Broncho Billy Anderson plays not one, not two, but three roles in Edwin Porter’s The Great Train Robbery, the first real western. After that, Broncho Billy Anderson becomes a western star, the first motion picture cowboy. As a director, Broncho Billy Anderson also films the first pie-in-the-face gag. Broncho Billy Anderson is a man of many firsts.
Broncho Billy Anderson makes hundreds of pictures, taking his crew on the Western Pacific Railroad through Niles Canyon week after week.
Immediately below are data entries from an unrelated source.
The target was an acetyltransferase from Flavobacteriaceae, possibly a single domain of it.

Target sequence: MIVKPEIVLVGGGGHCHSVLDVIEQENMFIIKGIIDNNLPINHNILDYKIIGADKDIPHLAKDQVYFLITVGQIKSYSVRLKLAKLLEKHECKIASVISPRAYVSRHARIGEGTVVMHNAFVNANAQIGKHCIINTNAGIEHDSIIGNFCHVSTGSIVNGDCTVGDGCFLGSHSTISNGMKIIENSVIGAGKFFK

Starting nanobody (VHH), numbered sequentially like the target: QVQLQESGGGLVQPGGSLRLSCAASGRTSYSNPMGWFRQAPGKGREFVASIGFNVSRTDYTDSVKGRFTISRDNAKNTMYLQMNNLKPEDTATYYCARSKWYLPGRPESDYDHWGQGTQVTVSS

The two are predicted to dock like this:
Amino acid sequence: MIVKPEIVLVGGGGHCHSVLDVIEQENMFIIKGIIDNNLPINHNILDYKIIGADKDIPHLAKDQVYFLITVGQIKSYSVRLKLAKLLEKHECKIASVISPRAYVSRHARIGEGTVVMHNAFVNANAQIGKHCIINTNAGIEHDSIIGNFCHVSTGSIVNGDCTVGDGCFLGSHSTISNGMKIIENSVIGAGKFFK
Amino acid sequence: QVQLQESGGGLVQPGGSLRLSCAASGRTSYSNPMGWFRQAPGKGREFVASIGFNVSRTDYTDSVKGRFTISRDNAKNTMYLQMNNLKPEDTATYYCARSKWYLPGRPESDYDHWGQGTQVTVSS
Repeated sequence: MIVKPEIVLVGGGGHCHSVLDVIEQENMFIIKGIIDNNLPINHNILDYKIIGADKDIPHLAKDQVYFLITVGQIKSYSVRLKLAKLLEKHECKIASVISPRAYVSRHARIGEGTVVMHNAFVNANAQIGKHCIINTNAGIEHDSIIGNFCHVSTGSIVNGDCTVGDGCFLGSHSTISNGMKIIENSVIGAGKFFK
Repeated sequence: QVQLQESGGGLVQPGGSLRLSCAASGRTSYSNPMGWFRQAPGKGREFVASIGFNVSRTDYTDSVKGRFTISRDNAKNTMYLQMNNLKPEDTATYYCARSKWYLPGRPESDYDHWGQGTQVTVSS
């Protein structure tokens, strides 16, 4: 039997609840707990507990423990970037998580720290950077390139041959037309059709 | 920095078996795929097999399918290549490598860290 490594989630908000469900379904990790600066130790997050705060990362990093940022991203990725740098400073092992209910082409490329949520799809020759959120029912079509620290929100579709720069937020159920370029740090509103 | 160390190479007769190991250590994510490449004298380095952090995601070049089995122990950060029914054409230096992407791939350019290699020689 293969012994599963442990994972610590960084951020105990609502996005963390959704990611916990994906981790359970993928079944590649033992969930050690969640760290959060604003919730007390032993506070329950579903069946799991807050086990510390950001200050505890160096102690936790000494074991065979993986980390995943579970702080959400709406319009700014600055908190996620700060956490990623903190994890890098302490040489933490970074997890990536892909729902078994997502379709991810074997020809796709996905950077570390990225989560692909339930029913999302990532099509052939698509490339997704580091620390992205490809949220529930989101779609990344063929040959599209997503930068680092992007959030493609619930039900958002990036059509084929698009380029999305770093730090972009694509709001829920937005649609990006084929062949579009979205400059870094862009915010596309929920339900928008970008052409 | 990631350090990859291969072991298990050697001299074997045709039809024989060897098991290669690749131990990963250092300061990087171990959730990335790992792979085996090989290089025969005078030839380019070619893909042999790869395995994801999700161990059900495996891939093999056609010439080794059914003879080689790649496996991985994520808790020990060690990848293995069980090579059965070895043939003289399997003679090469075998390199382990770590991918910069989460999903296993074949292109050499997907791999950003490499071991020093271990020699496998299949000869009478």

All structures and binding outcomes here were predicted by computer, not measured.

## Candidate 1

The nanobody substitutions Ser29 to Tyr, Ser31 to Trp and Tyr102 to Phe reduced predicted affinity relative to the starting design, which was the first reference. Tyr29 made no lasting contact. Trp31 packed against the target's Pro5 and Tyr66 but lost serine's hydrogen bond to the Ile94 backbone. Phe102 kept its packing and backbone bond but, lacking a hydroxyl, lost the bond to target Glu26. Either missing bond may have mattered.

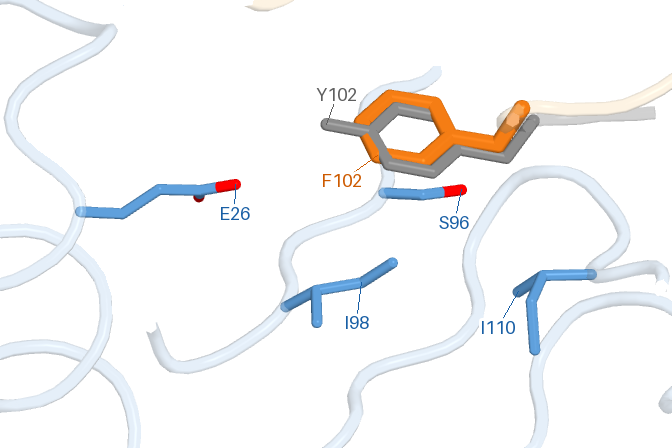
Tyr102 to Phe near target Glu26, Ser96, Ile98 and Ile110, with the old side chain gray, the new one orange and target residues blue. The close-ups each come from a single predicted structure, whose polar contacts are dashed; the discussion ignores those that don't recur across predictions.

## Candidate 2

Acting, directing, editing.
Broncho Billy’s Last Spree.
&nbs
p; Broncho Billy’s Christmas Dinner.
Broncho Billy’s Adventure.
Broncho Billy and the Schoolmistress.
Broncho Billy’s Pal.
Broncho Billy’s Cowardly Brother.
Broncho Billy for Sheriff.
In 1915 alone, Broncho Billy Anderson releases more than thirty Broncho Billy westerns. After a while, even Broncho Billy Anderson gets tired of Broncho Billy, so Broncho Billy Anderson departs for New York to become a theater impresario. Unfortunately, Broncho Billy Anderson buys the Longacre Theater. The Longacre Theater is cursed because the man who built it, Harry Frazee, also owns the Boston Red Sox. Harry Frazee is responsible for selling Babe Ruth’s contract to the Yankees, so his theater shares the Curse of the Bambino.
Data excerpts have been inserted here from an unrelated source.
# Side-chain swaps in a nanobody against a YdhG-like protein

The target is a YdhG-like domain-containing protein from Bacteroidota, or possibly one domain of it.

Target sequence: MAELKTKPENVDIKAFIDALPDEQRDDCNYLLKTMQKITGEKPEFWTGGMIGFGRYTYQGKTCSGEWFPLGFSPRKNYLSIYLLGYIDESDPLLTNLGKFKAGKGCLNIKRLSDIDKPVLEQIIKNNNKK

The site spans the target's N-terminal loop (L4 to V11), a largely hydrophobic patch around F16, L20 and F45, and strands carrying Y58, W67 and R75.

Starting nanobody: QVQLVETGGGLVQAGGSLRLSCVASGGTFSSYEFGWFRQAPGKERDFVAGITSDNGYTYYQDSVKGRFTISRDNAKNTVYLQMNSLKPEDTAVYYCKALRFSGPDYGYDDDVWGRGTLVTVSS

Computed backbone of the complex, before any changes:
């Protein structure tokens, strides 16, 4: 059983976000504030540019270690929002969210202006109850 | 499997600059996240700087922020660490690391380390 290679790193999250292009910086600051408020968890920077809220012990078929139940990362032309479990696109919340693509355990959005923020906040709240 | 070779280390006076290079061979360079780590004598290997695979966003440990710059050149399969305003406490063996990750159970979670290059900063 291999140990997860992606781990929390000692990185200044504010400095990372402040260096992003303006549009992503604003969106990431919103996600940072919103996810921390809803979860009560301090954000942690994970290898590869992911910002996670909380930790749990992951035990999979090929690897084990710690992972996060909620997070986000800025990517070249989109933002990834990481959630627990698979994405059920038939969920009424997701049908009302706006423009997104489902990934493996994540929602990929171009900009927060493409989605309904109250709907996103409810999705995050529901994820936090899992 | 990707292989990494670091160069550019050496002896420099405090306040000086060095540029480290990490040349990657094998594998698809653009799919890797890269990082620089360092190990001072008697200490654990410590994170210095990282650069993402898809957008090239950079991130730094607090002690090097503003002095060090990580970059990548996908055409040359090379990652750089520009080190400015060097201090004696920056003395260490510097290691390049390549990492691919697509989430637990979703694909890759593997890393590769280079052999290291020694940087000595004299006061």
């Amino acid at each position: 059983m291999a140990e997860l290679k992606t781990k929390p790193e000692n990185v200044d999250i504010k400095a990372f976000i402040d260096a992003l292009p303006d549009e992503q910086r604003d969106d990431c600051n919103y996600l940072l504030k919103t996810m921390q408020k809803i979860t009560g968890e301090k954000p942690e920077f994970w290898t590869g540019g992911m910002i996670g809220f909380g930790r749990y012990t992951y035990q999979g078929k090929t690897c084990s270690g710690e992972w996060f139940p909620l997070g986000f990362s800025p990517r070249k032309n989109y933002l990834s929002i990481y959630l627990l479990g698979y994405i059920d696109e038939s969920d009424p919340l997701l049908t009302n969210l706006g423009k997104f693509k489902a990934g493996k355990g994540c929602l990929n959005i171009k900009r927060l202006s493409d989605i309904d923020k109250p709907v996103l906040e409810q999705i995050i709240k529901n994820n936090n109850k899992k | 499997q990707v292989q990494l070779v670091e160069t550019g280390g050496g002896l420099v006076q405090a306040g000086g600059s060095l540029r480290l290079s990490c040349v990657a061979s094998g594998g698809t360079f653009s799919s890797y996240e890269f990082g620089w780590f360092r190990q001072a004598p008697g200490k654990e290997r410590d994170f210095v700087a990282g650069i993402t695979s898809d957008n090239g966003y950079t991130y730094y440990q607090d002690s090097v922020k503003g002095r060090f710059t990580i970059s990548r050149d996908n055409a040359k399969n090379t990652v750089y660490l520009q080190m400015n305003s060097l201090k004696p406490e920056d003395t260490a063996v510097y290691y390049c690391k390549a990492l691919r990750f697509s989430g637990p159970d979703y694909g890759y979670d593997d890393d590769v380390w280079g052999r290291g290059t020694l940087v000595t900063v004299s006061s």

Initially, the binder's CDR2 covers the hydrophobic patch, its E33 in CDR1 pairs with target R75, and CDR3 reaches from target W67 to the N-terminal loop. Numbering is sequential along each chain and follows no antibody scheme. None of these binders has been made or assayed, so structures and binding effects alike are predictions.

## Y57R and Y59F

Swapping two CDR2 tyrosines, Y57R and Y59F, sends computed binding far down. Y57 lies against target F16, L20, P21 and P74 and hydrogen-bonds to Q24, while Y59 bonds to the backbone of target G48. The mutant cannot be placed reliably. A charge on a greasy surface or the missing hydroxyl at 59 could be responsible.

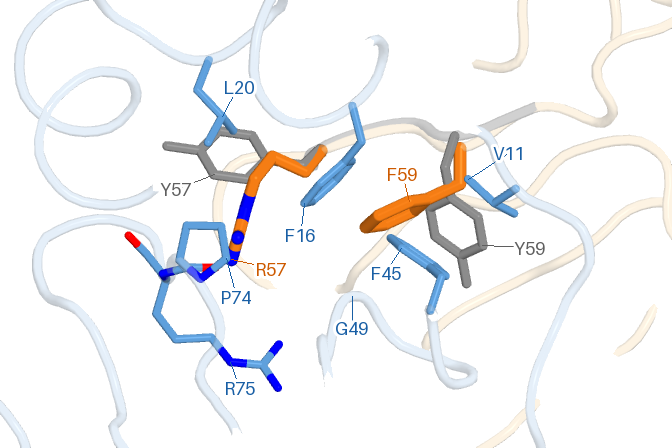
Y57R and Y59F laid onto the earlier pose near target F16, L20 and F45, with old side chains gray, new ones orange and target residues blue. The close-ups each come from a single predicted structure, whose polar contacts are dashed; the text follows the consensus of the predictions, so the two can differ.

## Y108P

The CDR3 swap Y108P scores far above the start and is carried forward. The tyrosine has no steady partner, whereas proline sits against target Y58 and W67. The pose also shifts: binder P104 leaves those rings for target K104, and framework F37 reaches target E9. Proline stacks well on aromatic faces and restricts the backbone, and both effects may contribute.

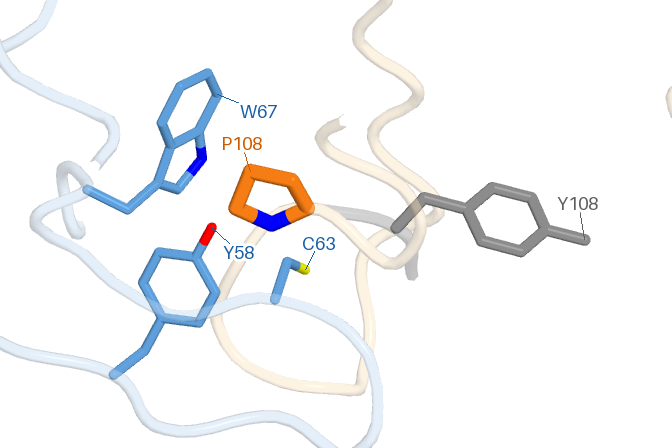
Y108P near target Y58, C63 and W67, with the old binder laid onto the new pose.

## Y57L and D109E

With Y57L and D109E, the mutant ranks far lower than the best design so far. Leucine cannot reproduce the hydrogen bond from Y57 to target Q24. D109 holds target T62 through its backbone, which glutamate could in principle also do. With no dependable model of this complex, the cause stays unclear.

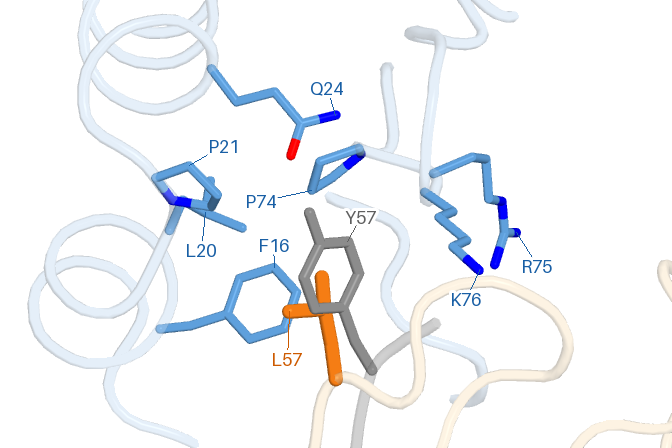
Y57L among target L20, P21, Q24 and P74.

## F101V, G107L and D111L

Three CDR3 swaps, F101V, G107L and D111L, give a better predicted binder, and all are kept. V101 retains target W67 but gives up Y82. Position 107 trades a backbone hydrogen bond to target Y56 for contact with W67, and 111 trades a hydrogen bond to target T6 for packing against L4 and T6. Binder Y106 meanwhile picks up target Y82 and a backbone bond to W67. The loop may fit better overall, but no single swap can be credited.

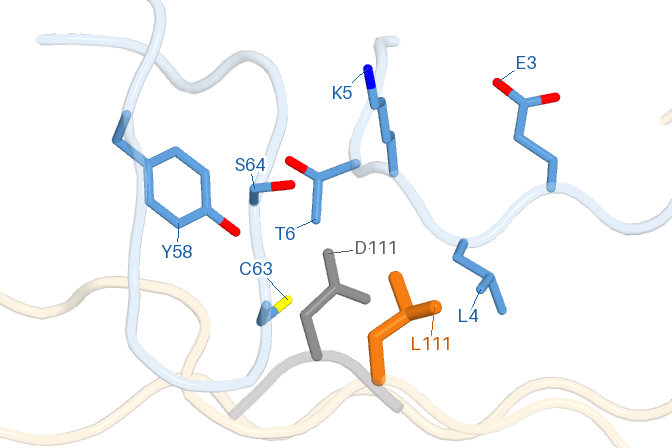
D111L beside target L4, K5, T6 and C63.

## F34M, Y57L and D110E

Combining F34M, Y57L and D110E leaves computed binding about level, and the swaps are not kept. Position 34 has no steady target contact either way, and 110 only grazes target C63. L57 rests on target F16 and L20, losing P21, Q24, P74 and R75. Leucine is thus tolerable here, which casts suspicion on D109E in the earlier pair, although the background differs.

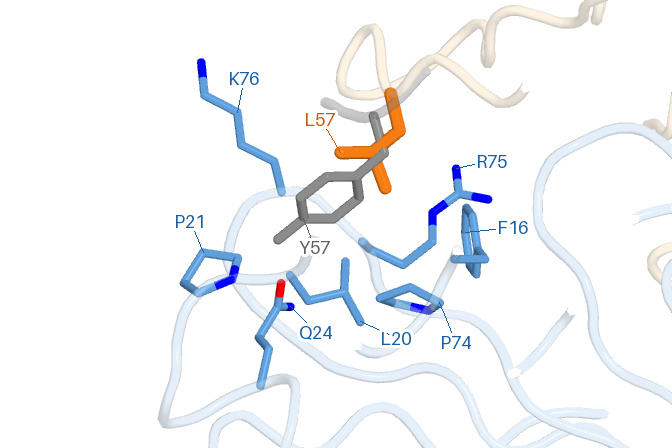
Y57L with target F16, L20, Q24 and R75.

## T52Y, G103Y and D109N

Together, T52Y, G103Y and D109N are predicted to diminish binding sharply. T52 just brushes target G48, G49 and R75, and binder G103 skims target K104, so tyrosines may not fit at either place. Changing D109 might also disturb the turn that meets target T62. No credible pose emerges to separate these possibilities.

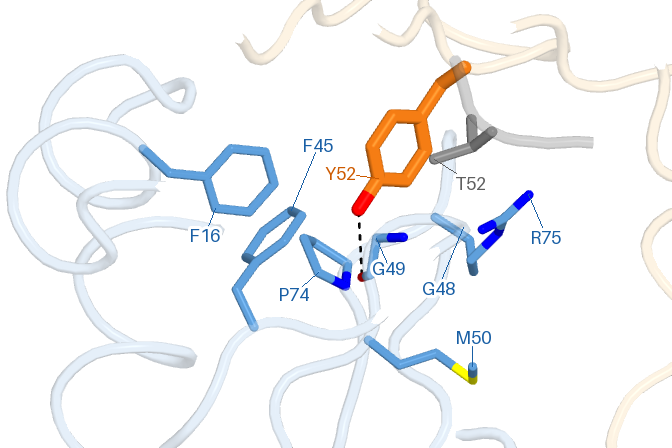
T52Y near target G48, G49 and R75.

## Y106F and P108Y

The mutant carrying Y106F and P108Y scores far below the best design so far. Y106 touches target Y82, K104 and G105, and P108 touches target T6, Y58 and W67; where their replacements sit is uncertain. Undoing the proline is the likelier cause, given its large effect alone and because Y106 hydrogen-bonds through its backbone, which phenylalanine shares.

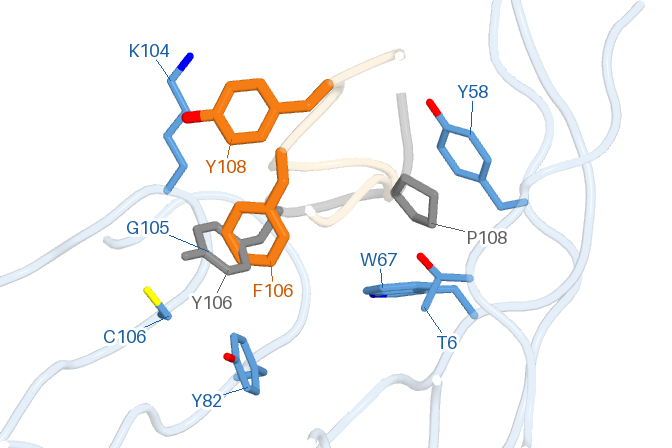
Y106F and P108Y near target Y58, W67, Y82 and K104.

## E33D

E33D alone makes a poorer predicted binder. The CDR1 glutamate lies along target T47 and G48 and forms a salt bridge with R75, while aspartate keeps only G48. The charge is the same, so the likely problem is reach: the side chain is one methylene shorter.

Broncho Billy Anderson gives up, and returns to California to produce motion pictures.
In later years, at the Oceana Apartments, he will be asked about the many people who have helped him along the way. Whenever he can, he gives credit to Broncho Billy Anderson, because Broncho Billy Anderson performs two great favors for him, two acts that change his life forever.
The first is that Broncho Billy Anderson believes in him.
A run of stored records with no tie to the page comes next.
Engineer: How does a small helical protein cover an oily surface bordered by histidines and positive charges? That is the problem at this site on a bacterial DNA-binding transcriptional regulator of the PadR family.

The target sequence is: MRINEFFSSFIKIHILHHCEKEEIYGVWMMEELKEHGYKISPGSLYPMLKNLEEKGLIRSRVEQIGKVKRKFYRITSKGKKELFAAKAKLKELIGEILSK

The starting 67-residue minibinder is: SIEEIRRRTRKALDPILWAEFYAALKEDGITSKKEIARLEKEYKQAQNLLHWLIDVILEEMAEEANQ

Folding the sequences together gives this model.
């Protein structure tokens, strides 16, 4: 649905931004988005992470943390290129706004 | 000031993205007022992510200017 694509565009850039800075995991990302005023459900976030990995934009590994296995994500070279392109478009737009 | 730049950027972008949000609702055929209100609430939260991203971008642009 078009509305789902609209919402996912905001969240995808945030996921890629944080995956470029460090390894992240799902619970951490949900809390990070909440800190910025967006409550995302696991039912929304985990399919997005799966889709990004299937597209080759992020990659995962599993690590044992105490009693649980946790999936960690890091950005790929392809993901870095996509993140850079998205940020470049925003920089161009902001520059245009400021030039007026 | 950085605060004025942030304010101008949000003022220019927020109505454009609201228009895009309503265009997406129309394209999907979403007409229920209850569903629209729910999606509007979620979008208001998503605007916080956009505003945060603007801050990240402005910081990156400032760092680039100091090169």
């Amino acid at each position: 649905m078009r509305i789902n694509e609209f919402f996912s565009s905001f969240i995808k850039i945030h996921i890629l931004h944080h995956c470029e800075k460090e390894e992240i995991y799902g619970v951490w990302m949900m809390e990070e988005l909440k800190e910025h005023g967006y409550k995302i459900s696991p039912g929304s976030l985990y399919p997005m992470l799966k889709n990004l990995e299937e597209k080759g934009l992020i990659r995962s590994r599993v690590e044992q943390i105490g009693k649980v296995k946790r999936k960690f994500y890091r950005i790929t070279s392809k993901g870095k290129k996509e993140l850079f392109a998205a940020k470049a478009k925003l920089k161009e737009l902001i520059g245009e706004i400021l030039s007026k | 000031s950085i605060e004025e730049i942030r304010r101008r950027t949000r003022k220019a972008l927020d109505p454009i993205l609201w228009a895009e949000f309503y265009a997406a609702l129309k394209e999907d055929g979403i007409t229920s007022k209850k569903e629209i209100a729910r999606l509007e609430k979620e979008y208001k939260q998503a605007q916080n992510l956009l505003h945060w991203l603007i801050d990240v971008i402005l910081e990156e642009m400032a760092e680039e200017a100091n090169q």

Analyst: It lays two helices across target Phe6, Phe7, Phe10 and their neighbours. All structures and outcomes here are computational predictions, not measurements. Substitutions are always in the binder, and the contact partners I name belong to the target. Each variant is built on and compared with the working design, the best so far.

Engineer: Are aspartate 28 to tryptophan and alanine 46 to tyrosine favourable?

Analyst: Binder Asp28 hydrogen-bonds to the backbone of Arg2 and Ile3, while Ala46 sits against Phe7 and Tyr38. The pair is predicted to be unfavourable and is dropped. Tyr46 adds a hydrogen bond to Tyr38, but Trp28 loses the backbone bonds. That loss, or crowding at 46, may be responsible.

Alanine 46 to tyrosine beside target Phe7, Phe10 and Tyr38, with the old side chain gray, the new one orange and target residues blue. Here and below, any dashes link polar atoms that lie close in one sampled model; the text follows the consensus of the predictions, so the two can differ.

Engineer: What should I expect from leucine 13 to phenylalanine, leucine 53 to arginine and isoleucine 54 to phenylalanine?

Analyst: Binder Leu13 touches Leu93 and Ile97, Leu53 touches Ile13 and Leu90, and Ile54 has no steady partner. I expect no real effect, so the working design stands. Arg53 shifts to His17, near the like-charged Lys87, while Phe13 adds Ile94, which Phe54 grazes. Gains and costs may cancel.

The second is that Broncho Billy Anderson introduces him to Babe.
38
At the Oceana Apartments, he lives in a three-room box. A television sits in the corner of the living room, and on it stands his honorary Oscar. He receives it in 1961 for his “creative pioneering in the field of comedy.” Danny Kaye presents the award.
By then, Babe has been dead for four years.
He does not attend the ceremony. He pleads illness, although this is only partly true. He cannot take to the stage without Babe.
On the wall by his desk is a framed photograph of Babe and him together. It is one of his favorites. Along with the Oscar, it is the only indication that he has ever been in show business.